Choosing between **T4** and **V100S** depends on your specific AI workload requirements. The **V100S** leads in both memory capacity and raw compute power, making it a stronger choice for high-end LLM training. Currently, you can rent these GPUs starting from **$0.11/h** and **$0.88/h** respectively across 11 providers.

NVIDIA

T4

VRAM 16GB
FP32 8.1 TFLOPS
TDP 70W
From $0.11/h 10 providers
NVIDIA

V100S

VRAM 32GB
FP32 16.4 TFLOPS
TDP 250W
From $0.88/h 1 providers

📊 Detailed Specifications Comparison

Specification T4 V100S Difference
Architecture & Design
Architecture Turing Volta -
Process Node 12nm 12nm -
Target Market datacenter datacenter -
Form Factor Single-slot PCIe Dual-slot PCIe -
Memory & Bandwidth
VRAM Capacity 16GB 32GB -50%
Memory Type GDDR6 HBM2 -
Memory Bandwidth 320 GB/s 1.1 TB/s -72%
Memory Bus Width 256-bit 4096-bit -
Compute Infrastructure
CUDA Cores 2,560 5,120 -50%
Tensor Cores (AI) 320 N/A
AI & Compute Performance (TFLOPS)
FP32 (Single Precision) 8.1 TFLOPS 16.4 TFLOPS -51%
FP16 (Half Precision) 65 TFLOPS N/A
Power & Efficiency
TDP (Thermal Design Power) 70W 250W -72%
PCIe Interface PCIe 3.0 x16 PCIe 3.0 x16 -

🎯 Use Case Recommendations

🧠

LLM & Large Model Training

NVIDIA T4

Higher VRAM capacity and memory bandwidth are critical for training large language models. The V100S offers 32GB compared to 16GB.

AI Inference

NVIDIA T4

For inference workloads, performance per watt matters most. Consider the balance between FP16/INT8 throughput and power consumption.

💰

Budget-Conscious Choice

NVIDIA T4

Based on current cloud pricing, the T4 starts at a lower hourly rate.

Automated Comparison

Technical Deep Dive: T4 vs V100S

This is a generational comparison within the NVIDIA ecosystem, pitting Turing against Volta. The V100S has a significant **16GB VRAM advantage**, which is crucial for training massive datasets or large language models. From a cost perspective, the **T4** is currently about **88% cheaper** per hour, offering better value for budget-conscious projects.

NVIDIA T4 is Best For:

  • AI inference
  • Video transcoding
  • Large model training

NVIDIA Tesla V100S is Best For:

  • HPC
  • Scientific computing
  • Legacy architectures

Frequently Asked Questions

Which GPU is better for AI training: T4 or V100S?

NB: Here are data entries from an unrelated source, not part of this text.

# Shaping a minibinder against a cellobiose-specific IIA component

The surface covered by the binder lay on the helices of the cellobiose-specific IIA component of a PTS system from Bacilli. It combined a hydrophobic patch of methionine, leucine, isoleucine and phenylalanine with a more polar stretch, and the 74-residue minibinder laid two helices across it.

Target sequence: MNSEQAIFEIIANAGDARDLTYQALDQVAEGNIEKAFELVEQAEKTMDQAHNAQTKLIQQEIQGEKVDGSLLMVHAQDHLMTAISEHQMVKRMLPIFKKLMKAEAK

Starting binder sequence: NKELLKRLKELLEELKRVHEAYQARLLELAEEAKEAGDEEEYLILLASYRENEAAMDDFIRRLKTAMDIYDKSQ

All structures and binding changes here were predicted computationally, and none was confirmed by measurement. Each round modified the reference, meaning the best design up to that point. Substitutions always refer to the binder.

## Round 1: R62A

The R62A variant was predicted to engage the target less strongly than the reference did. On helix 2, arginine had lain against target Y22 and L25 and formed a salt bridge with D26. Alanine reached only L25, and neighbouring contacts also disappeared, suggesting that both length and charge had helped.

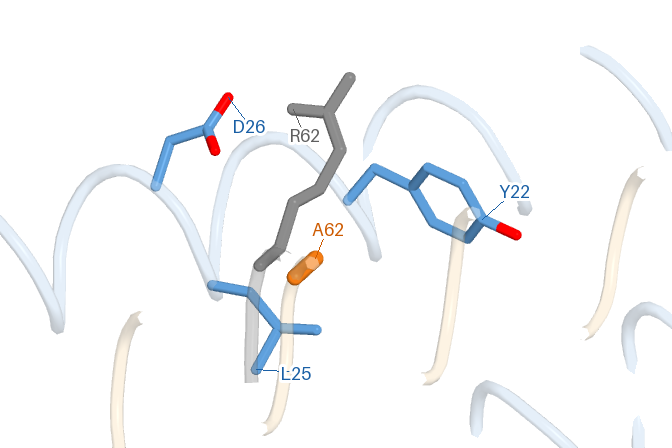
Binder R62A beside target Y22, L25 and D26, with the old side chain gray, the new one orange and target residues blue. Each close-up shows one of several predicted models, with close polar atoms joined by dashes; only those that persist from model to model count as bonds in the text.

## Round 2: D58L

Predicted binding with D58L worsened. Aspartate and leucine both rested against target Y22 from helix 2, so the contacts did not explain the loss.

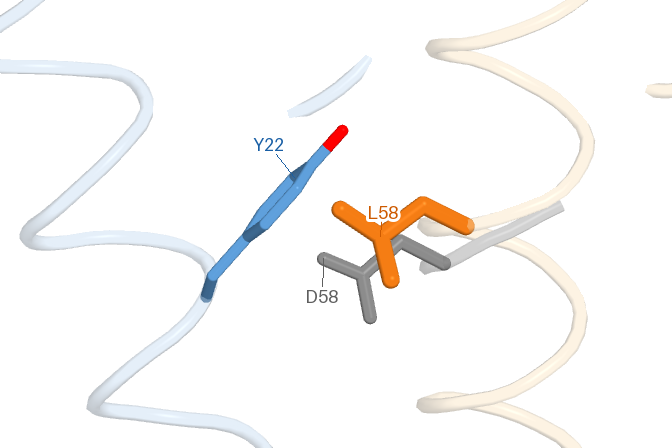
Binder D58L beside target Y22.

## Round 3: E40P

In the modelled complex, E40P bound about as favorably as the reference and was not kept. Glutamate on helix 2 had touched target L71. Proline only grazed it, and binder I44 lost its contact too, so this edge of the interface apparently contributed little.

For AI training, the key factors are VRAM size, memory bandwidth, and tensor core performance. The T4 offers 16GB of GDDR6 memory with 320 GB/s bandwidth, while the V100S provides 32GB of HBM2 with 1.1 TB/s bandwidth. For larger models, the V100S's higher VRAM capacity gives it an advantage.

What is the price difference between T4 and V100S in the cloud?

Cloud GPU rental prices vary by provider and region. Based on our data, T4 starts at $0.11/hour while V100S starts at $0.88/hour. This represents a 88% price difference.

Can I use V100S instead of T4 for my workload?

It depends on your specific requirements. If your model fits within 32GB of VRAM and you don't need the additional throughput of the T4, the V100S can be a cost-effective alternative. However, for workloads requiring maximum memory capacity or multi-GPU scaling, the T4's architecture may be essential.

Ready to rent a GPU?

Compare live pricing across 50+ cloud providers and find the best deal.